COSCO SHIPPING Energy Transportation (01138) reported FY 2025 revenue of RMB 23.70 billion, up 2.34% year on year. Profit attributable to equity holders was broadly unchanged at RMB 4.04 billion, delivering basic earnings per share of RMB 0.8262.
Operating costs rose 4.08% to RMB 17.59 billion, trimming group gross margin to 25.8% (-1.2 ppt). Net cash from operating activities reached RMB 7.39 billion, 14.7% lower than 2024, while cash and bank balances surged 147% to RMB 14.42 billion. The net debt-to-equity ratio improved sharply to 42% from 77%, reflecting the October 2025 private placement of 694.44 million A shares that raised RMB 8 billion.
Segment performance • Oil transportation remained the core contributor, generating RMB 20.54 billion in revenue (+0.8%) and a 23.0% gross margin. VLCC strength offset weaker product-tanker earnings. • LNG shipping revenue increased 14.3% to RMB 2.55 billion, with a 49.3% gross margin; share of profits from LNG associates and JVs added RMB 0.86 billion. • LPG shipping revenue advanced 20.0% to RMB 0.28 billion, while chemical shipping rose 6.3% to RMB 0.33 billion.

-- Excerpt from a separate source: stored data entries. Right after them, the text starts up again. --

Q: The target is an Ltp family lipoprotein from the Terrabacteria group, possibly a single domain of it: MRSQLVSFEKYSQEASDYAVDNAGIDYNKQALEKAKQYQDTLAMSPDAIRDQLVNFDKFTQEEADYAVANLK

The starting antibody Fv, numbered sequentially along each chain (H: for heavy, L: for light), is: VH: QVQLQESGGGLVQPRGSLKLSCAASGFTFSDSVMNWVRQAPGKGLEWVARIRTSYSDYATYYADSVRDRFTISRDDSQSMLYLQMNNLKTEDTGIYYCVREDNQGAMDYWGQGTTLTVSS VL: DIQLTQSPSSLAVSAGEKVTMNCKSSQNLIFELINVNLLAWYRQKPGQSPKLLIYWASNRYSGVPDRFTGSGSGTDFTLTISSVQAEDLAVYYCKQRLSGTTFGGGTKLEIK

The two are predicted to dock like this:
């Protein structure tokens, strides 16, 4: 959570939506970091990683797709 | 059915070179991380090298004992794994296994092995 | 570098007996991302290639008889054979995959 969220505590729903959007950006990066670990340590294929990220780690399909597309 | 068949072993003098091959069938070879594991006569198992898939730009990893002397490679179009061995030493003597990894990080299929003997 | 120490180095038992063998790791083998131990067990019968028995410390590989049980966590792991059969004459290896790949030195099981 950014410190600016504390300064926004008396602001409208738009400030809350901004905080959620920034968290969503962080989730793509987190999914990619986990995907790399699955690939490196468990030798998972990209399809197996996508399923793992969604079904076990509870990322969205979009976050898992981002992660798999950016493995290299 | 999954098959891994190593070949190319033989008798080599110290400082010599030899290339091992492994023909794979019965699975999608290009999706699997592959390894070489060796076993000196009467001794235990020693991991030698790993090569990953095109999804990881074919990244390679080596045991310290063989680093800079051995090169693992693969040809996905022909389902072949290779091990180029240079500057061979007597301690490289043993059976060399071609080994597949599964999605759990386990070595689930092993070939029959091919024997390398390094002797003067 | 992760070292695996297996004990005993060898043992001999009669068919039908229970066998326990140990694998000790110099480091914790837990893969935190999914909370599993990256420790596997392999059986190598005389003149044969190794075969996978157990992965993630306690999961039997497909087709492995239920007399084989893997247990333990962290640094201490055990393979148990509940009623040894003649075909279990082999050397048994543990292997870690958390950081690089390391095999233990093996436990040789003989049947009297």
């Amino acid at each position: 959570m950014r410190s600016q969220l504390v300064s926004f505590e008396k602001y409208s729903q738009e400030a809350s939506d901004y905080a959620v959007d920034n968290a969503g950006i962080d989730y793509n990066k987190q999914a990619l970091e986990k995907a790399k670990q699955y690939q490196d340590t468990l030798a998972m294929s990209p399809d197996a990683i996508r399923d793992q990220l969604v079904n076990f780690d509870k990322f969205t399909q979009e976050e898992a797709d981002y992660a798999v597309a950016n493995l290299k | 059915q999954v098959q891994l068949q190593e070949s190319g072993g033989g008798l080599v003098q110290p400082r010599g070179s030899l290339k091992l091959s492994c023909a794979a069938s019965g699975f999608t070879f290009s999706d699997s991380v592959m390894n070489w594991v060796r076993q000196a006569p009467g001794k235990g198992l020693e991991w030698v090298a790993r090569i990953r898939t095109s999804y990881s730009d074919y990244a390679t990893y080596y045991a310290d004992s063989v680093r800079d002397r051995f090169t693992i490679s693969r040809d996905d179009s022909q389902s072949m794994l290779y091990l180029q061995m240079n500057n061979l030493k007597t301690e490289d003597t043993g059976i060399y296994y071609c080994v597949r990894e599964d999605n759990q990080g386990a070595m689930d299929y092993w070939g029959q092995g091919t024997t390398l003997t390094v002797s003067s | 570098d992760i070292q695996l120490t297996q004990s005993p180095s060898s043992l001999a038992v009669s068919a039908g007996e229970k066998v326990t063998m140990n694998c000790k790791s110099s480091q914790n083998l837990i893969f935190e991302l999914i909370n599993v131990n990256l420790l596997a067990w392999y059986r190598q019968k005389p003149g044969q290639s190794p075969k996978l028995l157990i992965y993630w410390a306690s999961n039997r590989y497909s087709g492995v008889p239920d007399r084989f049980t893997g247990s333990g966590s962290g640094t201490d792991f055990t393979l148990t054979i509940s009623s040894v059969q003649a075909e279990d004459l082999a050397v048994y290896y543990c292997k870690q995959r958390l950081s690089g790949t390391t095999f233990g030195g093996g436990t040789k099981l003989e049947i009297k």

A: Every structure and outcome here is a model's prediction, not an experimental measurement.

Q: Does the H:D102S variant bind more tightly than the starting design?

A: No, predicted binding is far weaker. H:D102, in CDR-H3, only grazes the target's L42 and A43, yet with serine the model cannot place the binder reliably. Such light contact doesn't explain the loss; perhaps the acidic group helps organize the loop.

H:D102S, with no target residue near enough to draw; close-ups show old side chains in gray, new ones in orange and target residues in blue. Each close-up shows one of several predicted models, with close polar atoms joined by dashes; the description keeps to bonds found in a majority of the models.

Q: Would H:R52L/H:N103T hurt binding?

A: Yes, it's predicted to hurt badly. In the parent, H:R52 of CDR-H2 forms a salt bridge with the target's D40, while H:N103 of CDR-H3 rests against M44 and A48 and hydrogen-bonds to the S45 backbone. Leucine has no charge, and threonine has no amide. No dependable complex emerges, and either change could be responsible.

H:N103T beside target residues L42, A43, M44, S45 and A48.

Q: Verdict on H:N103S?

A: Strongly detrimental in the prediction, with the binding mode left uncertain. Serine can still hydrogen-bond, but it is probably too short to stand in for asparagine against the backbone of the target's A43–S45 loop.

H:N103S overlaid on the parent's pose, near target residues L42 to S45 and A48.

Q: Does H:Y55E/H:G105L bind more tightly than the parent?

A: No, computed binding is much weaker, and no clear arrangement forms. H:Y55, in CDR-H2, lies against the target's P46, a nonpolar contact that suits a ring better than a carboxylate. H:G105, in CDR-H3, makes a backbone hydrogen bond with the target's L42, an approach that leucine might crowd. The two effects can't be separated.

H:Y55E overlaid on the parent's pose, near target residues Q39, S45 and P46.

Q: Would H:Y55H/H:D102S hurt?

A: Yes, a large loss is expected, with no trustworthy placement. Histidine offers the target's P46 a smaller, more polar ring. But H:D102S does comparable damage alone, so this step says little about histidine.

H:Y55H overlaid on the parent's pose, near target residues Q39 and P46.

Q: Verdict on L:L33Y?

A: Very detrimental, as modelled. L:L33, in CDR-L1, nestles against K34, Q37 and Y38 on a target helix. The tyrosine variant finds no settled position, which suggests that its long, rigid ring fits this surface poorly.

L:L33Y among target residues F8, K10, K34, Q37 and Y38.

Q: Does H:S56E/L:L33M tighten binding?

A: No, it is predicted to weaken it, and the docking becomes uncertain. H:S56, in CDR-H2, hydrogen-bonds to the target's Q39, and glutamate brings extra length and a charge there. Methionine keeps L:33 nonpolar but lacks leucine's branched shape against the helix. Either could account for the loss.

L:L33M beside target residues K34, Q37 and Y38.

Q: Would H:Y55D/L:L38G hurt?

Balance sheet and commitments Total assets stood at RMB 92.08 billion (+12.6%), with interest-bearing debt of RMB 32.48 billion and capital commitments of RMB 15.89 billion for vessels scheduled through 2028. The group held 155 owned/controlled oil tankers (22.58 million DWT), 63 operating LNG carriers (10.66 million m³) plus one bareboat vessel, 12 LPG carriers (0.13 million m³), and nine chemical tankers (0.08 million DWT).
Dividend The board recommends a final dividend of RMB 0.38 per share (total payout: RMB 2.08 billion), to be distributed by 30 September 2026 upon shareholder approval.
Post-balance-sheet event In December 2025 the company and subsidiaries ordered 19 new vessels (one ethylene carrier and 18 oil tankers) from yards under COSCO Shipping Heavy Industry for RMB 7.88 billion; shareholders approved the transactions in January 2026.
Outlook Management targets 2026 revenue of RMB 23.17 billion and operating costs of RMB 17.54 billion. Plans include taking delivery of four new oil tankers (0.29 million DWT), 10 LNG carriers (1.74 million m³) and five LPG carriers (0.19 million m³), alongside disposal of 20 older oil tankers (1.77 million DWT) to optimise the fleet profile.